Durante el fin de semana del Día del Trabajo escuché a hijos –e hijas– pródigos profesar su nostalgia por el estilo de vida en el tulou. «Entonces había muchos niños con los que jugar; en invierno era un lugar cálido y acogedor; nos sen­tíamos seguros.» Tras una breve estancia, todos regresaron a sus viviendas modernas.

Los tulou no desaparecerán. Al menos su estructura física. Sus paredes han sido concebidas para durar siglos. Gracias a la funcionalidad de su diseño, podrían incluso protagonizar un retorno. Los ingenieros y arquitectos que estudian la construcción en tapial los ven como un prototipo de edificio «verde»: energéticamente eficiente, en armonía con el paisaje y construido con materiales autóctonos y ecológicos.

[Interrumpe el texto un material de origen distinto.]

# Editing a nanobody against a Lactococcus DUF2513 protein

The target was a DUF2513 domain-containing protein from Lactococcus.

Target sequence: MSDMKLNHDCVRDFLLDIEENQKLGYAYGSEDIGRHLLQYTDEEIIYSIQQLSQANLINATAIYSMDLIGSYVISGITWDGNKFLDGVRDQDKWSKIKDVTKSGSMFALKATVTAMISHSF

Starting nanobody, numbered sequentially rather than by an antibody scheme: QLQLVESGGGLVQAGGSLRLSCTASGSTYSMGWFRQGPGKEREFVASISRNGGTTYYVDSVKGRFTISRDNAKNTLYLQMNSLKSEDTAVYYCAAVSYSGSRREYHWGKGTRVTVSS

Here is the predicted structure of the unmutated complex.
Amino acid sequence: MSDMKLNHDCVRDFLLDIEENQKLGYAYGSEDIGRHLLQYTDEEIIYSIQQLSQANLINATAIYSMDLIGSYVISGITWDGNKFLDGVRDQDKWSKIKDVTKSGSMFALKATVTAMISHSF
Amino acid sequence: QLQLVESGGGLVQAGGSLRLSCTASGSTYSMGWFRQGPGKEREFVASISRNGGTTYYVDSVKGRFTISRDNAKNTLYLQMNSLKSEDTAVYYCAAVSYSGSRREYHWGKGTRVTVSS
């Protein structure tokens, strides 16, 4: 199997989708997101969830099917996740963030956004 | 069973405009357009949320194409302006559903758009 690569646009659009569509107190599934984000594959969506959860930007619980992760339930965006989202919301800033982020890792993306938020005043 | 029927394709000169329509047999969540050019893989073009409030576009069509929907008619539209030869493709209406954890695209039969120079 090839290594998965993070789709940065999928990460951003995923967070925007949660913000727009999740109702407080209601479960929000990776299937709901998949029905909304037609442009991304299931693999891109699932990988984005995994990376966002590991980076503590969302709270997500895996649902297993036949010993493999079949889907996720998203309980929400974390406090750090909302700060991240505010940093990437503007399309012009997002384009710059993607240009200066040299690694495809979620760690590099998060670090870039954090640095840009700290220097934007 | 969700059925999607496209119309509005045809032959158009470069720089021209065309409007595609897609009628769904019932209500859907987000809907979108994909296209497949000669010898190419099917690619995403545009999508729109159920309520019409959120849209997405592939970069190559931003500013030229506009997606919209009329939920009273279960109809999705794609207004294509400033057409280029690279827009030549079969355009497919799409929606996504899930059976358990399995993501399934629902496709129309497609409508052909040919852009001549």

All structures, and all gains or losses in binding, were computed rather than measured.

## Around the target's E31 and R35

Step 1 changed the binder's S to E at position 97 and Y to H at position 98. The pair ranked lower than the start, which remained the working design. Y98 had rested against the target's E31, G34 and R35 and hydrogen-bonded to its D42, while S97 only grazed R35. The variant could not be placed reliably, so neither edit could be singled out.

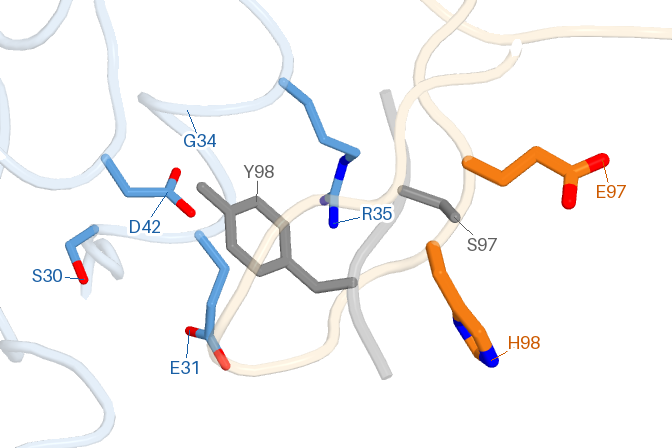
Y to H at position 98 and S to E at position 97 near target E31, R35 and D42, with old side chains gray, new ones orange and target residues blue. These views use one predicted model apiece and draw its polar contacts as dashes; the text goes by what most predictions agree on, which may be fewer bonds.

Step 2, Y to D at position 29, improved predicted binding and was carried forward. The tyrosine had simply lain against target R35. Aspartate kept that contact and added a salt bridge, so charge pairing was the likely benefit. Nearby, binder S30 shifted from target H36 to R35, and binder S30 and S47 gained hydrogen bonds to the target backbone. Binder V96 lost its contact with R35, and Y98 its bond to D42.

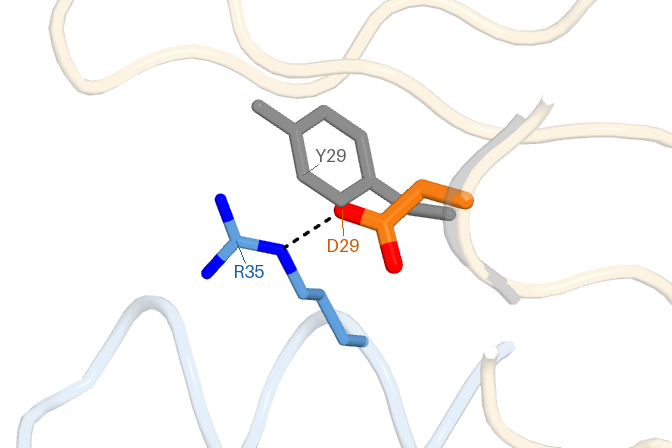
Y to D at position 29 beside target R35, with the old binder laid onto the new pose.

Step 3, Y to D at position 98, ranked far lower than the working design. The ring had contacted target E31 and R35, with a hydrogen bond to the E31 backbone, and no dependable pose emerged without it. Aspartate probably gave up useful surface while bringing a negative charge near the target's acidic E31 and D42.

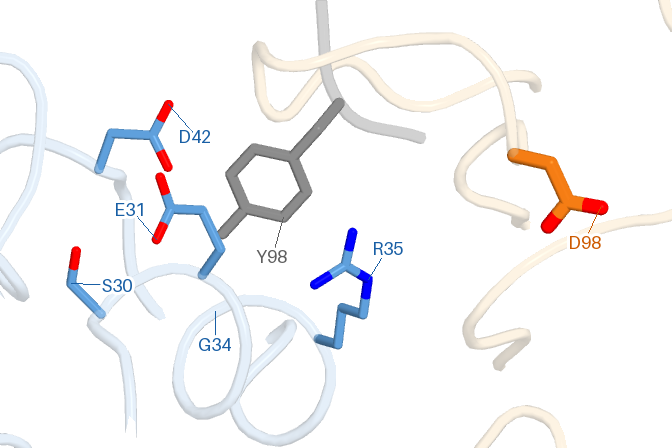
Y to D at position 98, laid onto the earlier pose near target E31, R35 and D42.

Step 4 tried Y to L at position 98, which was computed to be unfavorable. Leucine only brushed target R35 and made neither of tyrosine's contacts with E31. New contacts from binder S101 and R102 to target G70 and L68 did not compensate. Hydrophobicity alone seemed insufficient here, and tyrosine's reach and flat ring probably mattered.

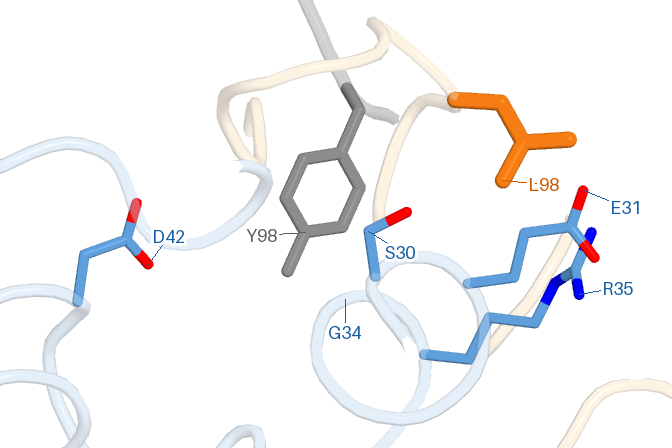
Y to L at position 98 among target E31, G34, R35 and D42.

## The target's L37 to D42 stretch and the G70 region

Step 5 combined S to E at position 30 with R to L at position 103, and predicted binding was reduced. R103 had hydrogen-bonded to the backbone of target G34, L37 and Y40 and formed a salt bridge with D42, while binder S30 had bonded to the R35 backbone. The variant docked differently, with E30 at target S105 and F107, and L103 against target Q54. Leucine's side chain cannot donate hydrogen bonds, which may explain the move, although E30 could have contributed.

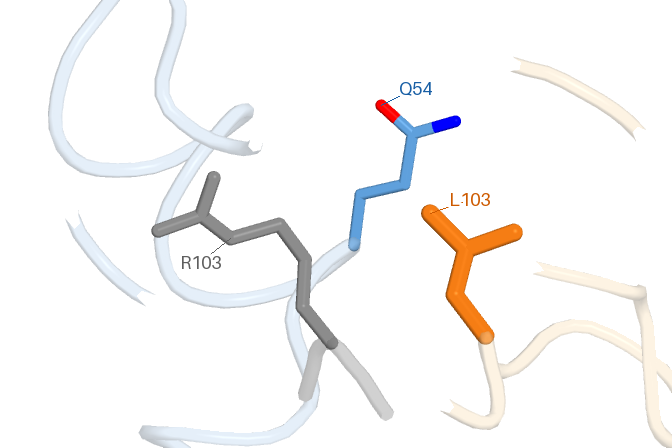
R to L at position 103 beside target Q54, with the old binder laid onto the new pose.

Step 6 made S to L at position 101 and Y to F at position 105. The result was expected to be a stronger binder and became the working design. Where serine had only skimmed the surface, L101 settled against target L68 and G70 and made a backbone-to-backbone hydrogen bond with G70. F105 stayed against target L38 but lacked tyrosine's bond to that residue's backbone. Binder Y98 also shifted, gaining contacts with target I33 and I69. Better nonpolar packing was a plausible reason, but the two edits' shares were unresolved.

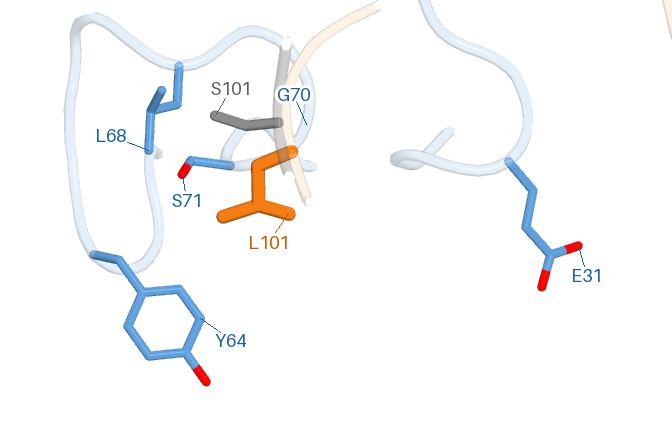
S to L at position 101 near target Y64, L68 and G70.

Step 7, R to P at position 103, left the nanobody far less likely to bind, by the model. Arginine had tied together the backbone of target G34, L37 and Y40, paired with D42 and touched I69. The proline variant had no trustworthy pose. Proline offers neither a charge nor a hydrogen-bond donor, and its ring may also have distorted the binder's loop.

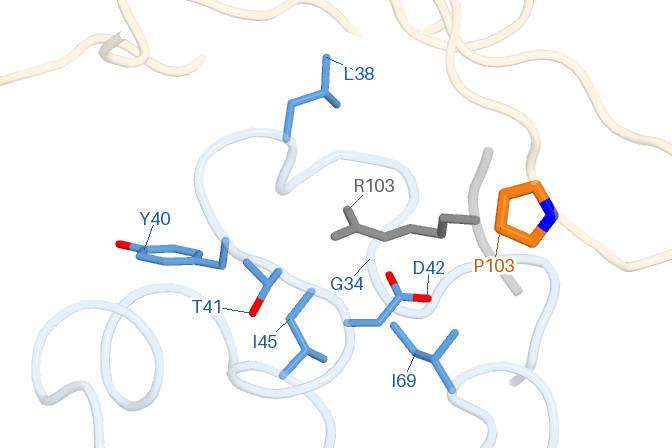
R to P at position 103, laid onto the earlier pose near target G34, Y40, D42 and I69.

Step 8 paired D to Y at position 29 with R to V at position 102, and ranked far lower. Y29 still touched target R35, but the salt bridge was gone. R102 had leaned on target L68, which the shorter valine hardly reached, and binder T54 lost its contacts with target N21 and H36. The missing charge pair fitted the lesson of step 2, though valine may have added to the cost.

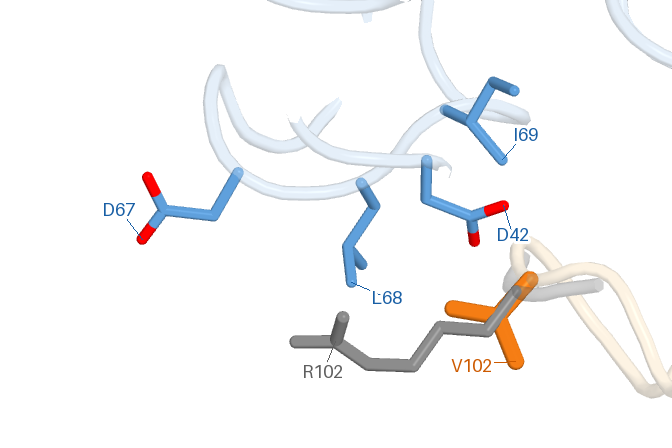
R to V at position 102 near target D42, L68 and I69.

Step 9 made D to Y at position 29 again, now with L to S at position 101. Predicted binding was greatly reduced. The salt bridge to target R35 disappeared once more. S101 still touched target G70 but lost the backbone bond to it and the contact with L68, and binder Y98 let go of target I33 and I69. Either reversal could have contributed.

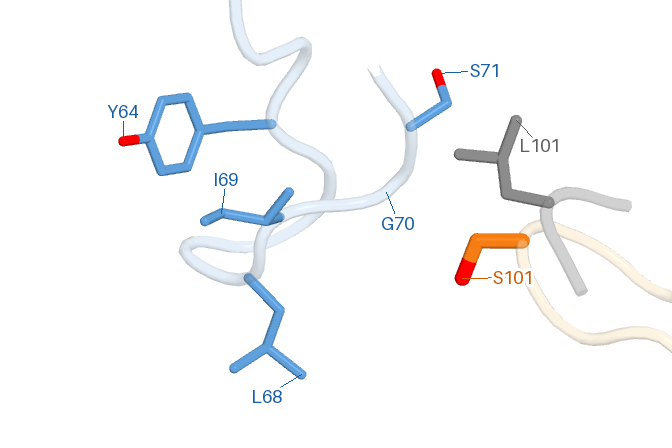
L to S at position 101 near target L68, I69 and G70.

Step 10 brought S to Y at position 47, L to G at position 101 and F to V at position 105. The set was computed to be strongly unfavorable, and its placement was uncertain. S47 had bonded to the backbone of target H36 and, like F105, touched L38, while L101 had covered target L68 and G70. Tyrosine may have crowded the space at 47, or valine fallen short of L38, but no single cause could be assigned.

Según el arquitecto canadiense Jorg Ostrowski, el famoso Chengqi Lou, edificado a principios del siglo XVIII con cuatro anillos concéntricos, obtendría de sobra la certificación LEED, un sis­tema de medición del sector de la construcción que puntúa la sostenibilidad de los edificios. En la provincia limítrofe de Guangdong, en las afueras de Guangzhou, megalópolis de 14 millones de habitantes, los arquitectos de la firma Urbanus diseñaron una lograda versión moderna de un tulou para 278 familias de bajos recursos.

«Puedo imaginar fácilmente la adaptación actual de este concepto, con su sentido del es­­pacio colectivo, para escuelas, bibliotecas y, sí, también para cárceles», comentó Meng Yan, un diseñador de vanguardia.

Incluso los viejos tulou se pueden convertir en algo nuevo. En la localidad turística de Taxia, cercana a muchos de los edificios designados como Patrimonio Mundial, el emprendedor Zhang Min Xue abordó un tulou que llevaba ocho años abandonado y lo transformó en una casa de huéspedes llamada Qingde Lou.

Yo pernocté allí. Era ruidoso, y estaba atestado de gente. De las barandillas colgaba ropa recién lavada. Los pollos paseaban ufanos por el adoquinado. Frente a la imagen de una divinidad local ardían infinidad de velas. Y por la noche, la maciza puerta principal se cerraba a cal y canto. ¡Aquello era un tulou!